Quel message souhaiteriez-vous adresser aux acteurs publics et privés ?
J’ai trois messages. Le premier, c’est à l’endroit des décideurs. Je leur dis que le RNPP aujourd’hui, c’est une réalité. Pour avoir accès aux informations, par exemple, le nom des parents, la biométrie, etc., il suffit d’avoir l’accord du régulateur, l’ARTCI, dans un document signé, et l’ONECI est disposé à mettre toutes ces informations à leur disposition. L’ONECI a une position, aujourd’hui, de tiers de confiance, de catalyseur de l’information et de mise en œuvre de l’interopérabilité pour qu’on soit sûr en Côte d’Ivoire de donner des informations crédibles pour protéger notre économie, protéger la vie du citoyen et lui permettre d’avoir accès aux services administratifs et aux services sociaux de base.
Le deuxième message, c’est à l’endroit de tous les directeurs des systèmes d’informations (DSI) des entreprises privées et des administrations publiques. L’ONECI leur dit que, dans la conception de leur produit, de leur système d’information, qu’ils n’oublient pas d’inclure le RNPP et le NNI et de venir vers nous pour avoir les accès qui vont faciliter leur travail, sécuriser leur système d’information, et leur permettre de mieux connaître leurs clients. L’ONECI est à leur disposition.
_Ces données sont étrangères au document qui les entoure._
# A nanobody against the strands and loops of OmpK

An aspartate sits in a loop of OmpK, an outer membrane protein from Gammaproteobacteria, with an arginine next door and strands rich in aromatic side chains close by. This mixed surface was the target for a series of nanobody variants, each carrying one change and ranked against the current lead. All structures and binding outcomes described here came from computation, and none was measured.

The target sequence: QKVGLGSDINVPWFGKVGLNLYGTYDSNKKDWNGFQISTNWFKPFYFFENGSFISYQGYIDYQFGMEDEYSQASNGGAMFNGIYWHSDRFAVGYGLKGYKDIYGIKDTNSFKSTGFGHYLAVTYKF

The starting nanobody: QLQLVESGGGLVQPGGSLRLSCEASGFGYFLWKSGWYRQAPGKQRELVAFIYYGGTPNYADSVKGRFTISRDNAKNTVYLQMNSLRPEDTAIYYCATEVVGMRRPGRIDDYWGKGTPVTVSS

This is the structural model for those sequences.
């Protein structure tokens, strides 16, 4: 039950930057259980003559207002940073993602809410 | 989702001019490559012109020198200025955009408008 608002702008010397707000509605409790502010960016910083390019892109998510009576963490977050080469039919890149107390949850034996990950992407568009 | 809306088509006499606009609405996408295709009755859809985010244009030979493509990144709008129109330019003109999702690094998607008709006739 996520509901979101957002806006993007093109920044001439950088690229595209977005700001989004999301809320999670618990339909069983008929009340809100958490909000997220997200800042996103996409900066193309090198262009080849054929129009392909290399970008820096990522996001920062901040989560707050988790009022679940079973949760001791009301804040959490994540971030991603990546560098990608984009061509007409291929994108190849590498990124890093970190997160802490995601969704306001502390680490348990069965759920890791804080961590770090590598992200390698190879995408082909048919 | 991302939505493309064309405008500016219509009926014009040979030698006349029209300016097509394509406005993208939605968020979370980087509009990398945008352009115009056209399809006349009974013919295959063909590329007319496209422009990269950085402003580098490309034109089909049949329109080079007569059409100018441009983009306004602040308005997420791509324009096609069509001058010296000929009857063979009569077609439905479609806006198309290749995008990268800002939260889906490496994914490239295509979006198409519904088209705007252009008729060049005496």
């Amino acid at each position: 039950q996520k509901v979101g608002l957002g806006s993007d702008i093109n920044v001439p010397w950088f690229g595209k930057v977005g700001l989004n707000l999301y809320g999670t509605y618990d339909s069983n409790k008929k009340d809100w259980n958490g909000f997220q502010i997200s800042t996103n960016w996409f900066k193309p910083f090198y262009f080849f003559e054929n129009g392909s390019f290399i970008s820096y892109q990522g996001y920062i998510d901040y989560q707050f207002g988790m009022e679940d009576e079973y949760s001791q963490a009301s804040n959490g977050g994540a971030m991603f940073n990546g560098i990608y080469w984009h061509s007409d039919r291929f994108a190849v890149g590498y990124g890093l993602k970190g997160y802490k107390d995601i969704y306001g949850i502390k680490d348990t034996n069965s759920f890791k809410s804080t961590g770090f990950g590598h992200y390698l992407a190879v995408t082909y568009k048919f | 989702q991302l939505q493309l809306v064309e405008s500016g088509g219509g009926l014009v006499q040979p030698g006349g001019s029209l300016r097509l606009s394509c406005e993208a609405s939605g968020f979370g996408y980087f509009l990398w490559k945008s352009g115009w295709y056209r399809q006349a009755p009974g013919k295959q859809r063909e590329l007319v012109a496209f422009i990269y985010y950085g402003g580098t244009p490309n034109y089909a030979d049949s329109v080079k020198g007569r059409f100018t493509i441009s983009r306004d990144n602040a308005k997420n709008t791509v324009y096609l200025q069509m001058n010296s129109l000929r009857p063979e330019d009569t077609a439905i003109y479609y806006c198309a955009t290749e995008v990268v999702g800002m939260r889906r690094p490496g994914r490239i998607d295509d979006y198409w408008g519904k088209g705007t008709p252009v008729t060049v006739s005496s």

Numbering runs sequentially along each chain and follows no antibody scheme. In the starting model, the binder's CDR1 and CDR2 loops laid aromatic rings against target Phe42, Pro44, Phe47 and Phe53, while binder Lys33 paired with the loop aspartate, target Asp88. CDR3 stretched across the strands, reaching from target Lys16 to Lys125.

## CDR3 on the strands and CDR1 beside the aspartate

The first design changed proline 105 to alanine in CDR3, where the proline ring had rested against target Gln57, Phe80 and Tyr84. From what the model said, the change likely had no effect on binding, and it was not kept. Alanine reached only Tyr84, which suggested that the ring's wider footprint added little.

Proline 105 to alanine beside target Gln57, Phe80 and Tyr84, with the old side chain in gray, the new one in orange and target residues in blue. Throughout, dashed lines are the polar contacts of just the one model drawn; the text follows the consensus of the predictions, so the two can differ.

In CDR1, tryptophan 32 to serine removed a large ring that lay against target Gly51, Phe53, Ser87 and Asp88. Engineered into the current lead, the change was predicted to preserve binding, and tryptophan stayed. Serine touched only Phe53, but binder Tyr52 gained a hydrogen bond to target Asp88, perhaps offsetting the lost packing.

Le troisième message, c’est aux populations. Venez-vous faire enrôler, venez retirer vos cartes nationales d’identité. La carte nationale d’identité est produite, aujourd’hui, dans un délai maximum de 10 jours, lorsque tous vos documents sont corrects. Et même si vos documents ne sont pas corrects, nous avons des mesures d’accompagnement pour vous aider à avoir une identité légale. Si vous n’êtes pas Ivoirien, on vous donne votre carte de résident, si vous êtes Ivoirien, on vous donne votre carte nationale d’identité. Au niveau de l’état civil, commencez à faire les déclarations aux différents maires et aux officiers d’état civil. Enfin, adoptez la solution du site web qui est la version digitalisée de l’état civil de l’ONECI.